According to the World Health Organisation (WHO), obesity worldwide has more than doubled since 1980. In 2014, over 1.9 billion adults (18 years and older) were overweight – 600 million of them were obese.

That means 39% of adults aged 18 years and over were overweight in 2014, and 13% were obese. Furthermore, 42 million children under the age of 5 were overweight or obese in 2013.

Those figures and statistics are extremely worrisome. They take the obesity issue to a whole new level: obesity is an epidemic. As such, it should be considered a global emergency for many reasons, including:

1. Most of the world’s population lives in countries where being overweight or obese is a substantial killer.

2. The cost of these illnesses will be “astronomical”, as stated by Marion Nestle, who chairs the Department of Nutrition and Food Studies at New York University.

But, as is elegantly put in the summary of the fact sheet on the WHO website, ‘obesity is preventable’. The WHO goes on to explain the fundamental cause of obesity. Far from being unexpected, the assumption is that there is an energy imbalance between calories consumed and calories expended. Globally, there has been:

  • an increased intake of energy-dense foods that are high in fat; and
  • an increase in physical inactivity due to the increasingly sedentary nature of many forms of work, changing modes of transportation and increasing urbanisation.

Unfortunately, the answer to this global public health issue is not even close to helping patients.
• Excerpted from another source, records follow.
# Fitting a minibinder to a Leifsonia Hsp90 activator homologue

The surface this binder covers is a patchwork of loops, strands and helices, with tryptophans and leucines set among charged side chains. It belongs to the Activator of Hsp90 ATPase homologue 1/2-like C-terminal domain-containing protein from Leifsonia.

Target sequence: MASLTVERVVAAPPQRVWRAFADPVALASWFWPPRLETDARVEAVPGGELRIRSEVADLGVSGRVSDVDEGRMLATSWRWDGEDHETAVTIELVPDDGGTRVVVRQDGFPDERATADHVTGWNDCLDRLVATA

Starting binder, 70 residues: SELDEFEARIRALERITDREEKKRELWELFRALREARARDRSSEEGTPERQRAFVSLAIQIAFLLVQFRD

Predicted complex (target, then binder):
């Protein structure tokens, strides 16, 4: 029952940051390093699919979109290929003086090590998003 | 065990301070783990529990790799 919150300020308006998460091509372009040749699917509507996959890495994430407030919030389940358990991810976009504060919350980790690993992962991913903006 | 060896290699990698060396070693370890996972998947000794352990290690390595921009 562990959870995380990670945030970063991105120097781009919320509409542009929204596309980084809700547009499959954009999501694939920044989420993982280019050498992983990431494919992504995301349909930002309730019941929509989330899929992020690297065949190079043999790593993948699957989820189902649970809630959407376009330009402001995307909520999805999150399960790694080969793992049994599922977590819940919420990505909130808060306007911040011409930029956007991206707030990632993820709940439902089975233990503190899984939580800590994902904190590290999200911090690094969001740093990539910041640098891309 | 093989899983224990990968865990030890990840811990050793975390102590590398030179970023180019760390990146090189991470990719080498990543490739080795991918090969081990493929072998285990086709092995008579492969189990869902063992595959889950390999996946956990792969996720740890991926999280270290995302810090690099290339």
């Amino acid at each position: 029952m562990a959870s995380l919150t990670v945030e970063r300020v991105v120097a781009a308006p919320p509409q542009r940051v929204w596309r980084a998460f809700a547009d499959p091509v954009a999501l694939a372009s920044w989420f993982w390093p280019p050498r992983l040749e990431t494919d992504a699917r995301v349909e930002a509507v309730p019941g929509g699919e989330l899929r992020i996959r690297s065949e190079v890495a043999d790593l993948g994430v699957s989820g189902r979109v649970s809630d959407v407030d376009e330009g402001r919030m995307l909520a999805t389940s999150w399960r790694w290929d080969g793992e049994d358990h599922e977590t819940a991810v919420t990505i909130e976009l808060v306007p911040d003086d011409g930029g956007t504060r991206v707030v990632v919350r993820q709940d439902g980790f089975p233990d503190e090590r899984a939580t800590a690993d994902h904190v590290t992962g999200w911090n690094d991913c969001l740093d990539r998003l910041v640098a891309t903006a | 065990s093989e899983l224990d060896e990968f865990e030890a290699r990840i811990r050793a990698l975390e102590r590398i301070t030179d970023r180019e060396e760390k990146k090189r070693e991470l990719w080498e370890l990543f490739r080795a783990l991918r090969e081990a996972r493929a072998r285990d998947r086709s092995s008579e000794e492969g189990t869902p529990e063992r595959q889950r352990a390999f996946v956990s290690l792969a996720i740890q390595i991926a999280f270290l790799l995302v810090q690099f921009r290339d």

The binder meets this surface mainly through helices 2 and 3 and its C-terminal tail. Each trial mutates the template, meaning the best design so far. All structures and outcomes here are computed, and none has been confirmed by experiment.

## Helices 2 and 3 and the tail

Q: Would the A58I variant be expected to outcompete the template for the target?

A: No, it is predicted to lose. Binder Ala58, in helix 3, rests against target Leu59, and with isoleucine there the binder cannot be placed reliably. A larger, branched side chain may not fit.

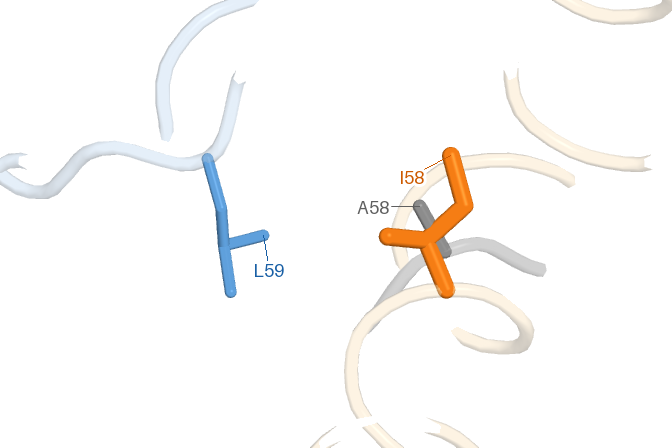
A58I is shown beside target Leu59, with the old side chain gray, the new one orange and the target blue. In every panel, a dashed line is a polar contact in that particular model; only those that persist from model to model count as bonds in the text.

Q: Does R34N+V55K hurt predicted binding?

The WHO’s answer as to what causes the obesity epidemic is part of the reason why we inefficiently try to deal with it.

To me, it is very clear by now that the energy imbalance between calories consumed and calories expended is to blame. However, the concept of calories is most likely wrong and cannot explain obesity alone.

In this, the work of Dr Robert H Lustig (Professor of Paediatrics in the Division of Endocrinology; and Director of the Weight Assessment for Teen and Child Health Programme at the University of California, San Francisco) is more than noteworthy.

But more importantly, WHO’s answer pointing towards fat as the main issue (‘increased intake of energy-dense foods that are high in fat’) needs to be reassessed. Evidence clearly shows that such foods are not solely responsible for the obesity epidemic. Fat alone cannot explain obesity.